**EXERCISE**
Your output should be the lines of the data that follow, reproduced exactly from the first through the line bearing "Predicted complex (target, then".

**Data entries**

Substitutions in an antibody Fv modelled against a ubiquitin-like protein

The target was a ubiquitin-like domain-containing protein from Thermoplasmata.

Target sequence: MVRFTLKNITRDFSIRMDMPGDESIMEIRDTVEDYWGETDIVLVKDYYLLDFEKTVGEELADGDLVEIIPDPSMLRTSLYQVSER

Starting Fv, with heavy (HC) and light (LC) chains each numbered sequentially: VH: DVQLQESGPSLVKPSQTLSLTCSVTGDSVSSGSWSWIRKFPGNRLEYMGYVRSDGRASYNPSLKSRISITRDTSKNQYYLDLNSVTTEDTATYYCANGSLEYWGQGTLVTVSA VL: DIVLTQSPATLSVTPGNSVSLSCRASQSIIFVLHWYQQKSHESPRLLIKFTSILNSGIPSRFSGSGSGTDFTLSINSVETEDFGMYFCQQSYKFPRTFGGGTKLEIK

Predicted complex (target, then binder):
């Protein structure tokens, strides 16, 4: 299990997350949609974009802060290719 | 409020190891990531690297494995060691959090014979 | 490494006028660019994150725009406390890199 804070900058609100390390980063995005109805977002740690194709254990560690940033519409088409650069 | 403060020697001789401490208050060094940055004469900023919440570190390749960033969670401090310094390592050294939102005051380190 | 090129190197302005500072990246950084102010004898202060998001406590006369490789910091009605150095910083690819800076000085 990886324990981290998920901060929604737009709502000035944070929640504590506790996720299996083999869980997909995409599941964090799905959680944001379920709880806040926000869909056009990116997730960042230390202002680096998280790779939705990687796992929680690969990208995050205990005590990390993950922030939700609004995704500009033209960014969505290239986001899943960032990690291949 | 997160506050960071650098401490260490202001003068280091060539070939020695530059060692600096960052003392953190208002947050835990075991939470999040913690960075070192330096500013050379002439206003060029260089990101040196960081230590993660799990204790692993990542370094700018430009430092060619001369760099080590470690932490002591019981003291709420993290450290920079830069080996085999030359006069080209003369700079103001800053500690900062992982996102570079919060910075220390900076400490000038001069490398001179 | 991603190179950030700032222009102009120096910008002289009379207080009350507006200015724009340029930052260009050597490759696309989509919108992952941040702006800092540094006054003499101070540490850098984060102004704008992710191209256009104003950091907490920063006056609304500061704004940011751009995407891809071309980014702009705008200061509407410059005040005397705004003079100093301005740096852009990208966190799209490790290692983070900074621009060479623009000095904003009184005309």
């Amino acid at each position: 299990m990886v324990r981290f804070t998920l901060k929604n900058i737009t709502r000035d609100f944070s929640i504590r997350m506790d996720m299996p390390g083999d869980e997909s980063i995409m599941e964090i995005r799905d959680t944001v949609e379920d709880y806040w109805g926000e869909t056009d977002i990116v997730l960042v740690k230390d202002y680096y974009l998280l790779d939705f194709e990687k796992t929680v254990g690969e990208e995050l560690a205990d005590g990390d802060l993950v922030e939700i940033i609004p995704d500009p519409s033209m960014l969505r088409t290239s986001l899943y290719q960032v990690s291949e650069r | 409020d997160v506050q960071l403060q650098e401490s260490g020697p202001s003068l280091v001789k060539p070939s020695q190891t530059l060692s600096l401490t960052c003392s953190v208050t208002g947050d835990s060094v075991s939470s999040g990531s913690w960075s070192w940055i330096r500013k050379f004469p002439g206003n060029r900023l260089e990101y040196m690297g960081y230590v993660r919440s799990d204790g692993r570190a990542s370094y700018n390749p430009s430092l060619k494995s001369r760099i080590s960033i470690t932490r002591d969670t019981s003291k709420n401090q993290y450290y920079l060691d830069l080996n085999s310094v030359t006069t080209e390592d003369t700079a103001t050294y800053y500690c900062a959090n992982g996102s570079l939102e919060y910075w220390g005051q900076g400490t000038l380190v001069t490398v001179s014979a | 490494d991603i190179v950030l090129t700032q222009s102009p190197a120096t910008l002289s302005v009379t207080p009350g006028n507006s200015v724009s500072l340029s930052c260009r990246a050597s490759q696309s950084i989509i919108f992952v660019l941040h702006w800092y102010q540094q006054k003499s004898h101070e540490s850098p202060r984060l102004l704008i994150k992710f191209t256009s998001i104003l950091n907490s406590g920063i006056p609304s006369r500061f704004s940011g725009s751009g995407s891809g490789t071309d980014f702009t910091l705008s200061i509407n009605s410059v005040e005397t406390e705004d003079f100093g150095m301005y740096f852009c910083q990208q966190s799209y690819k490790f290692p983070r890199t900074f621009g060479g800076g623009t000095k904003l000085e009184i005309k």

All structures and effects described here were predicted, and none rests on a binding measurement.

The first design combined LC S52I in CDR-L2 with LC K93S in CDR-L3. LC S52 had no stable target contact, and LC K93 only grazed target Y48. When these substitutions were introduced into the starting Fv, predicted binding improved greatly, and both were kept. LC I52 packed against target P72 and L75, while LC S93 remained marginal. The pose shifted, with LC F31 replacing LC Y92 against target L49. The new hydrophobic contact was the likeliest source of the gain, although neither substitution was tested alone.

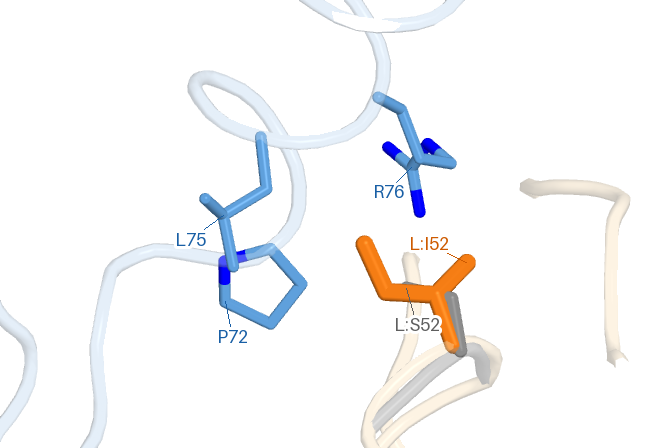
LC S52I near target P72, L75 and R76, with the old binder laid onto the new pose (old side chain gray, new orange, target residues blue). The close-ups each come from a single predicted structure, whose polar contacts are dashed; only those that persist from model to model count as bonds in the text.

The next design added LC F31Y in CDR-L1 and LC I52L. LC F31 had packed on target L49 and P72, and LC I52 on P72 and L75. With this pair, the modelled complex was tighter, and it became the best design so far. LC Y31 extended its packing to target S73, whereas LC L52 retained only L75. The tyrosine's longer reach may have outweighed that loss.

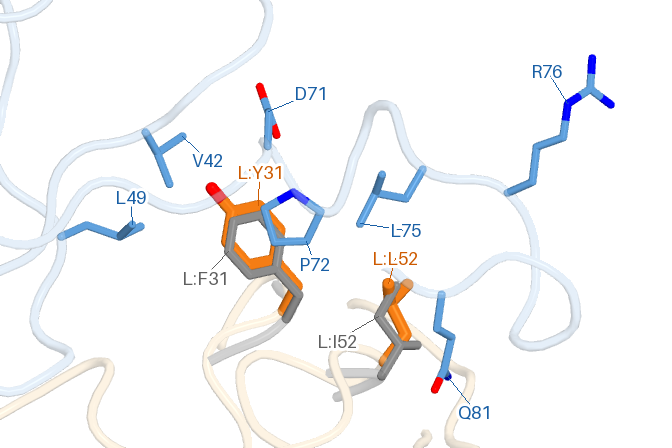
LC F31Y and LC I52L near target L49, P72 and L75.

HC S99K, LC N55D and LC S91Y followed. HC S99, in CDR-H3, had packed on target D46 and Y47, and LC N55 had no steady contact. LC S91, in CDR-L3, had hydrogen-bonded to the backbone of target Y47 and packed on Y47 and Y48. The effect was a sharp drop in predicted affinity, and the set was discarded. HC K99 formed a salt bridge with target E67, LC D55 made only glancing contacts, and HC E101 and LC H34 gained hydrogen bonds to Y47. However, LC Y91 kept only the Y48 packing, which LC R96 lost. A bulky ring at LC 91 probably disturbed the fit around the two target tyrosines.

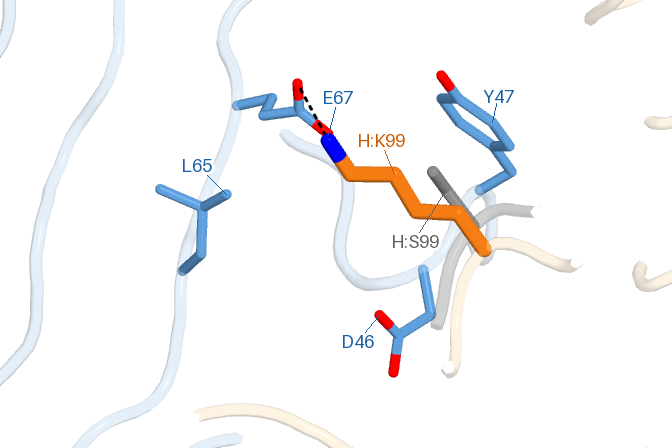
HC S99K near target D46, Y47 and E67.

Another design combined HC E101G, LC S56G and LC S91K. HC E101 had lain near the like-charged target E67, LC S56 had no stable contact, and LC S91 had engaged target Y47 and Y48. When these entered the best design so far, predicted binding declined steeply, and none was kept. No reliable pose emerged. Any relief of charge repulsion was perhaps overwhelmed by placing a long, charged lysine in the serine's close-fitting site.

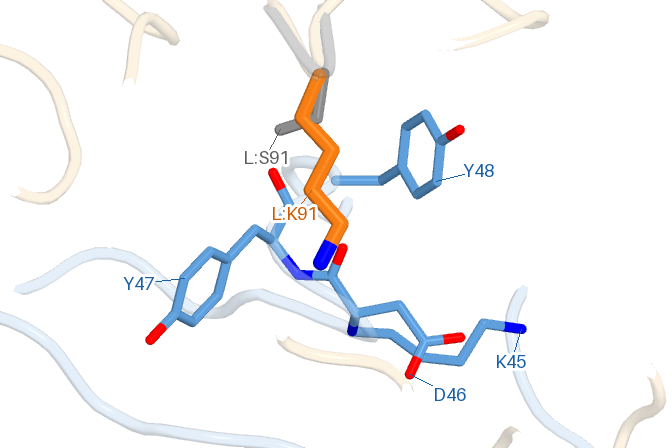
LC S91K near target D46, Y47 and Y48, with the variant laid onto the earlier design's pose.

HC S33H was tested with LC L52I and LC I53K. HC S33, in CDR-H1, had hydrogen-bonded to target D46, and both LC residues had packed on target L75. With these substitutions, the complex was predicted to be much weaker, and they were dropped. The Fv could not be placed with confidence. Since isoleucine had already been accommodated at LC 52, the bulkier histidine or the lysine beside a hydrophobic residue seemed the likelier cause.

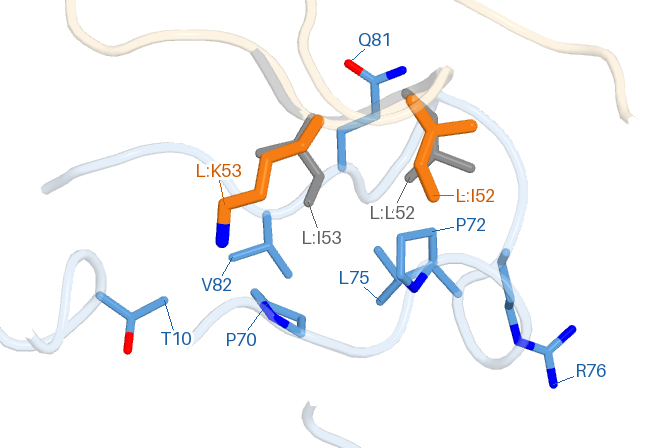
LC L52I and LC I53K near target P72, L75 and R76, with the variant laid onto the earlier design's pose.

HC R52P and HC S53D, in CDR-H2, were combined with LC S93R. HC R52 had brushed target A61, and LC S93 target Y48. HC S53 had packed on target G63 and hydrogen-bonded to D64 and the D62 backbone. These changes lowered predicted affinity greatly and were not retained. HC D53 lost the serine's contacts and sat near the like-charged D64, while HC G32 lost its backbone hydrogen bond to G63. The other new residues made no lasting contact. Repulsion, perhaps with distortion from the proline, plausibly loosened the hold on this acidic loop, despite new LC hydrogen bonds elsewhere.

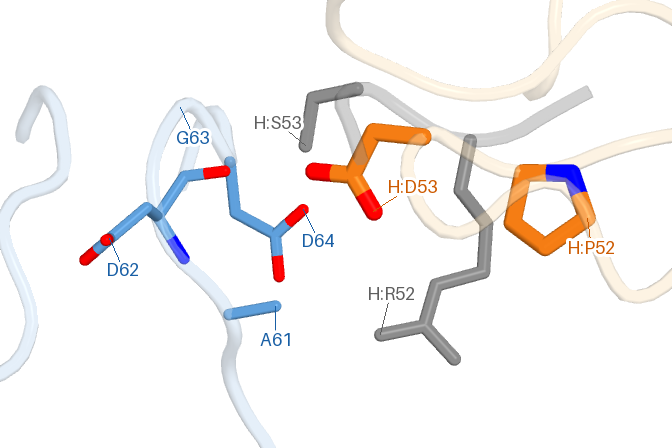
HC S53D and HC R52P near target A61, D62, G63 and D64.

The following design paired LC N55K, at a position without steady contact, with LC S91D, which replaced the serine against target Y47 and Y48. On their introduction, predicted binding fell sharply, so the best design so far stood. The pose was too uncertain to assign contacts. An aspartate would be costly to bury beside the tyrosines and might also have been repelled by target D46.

**EXPECTED ANSWER**
Substitutions in an antibody Fv modelled against a ubiquitin-like protein

The target was a ubiquitin-like domain-containing protein from Thermoplasmata.

Target sequence: MVRFTLKNITRDFSIRMDMPGDESIMEIRDTVEDYWGETDIVLVKDYYLLDFEKTVGEELADGDLVEIIPDPSMLRTSLYQVSER

Starting Fv, with heavy (HC) and light (LC) chains each numbered sequentially: VH: DVQLQESGPSLVKPSQTLSLTCSVTGDSVSSGSWSWIRKFPGNRLEYMGYVRSDGRASYNPSLKSRISITRDTSKNQYYLDLNSVTTEDTATYYCANGSLEYWGQGTLVTVSA VL: DIVLTQSPATLSVTPGNSVSLSCRASQSIIFVLHWYQQKSHESPRLLIKFTSILNSGIPSRFSGSGSGTDFTLSINSVETEDFGMYFCQQSYKFPRTFGGGTKLEIK

Predicted complex (target, then binder):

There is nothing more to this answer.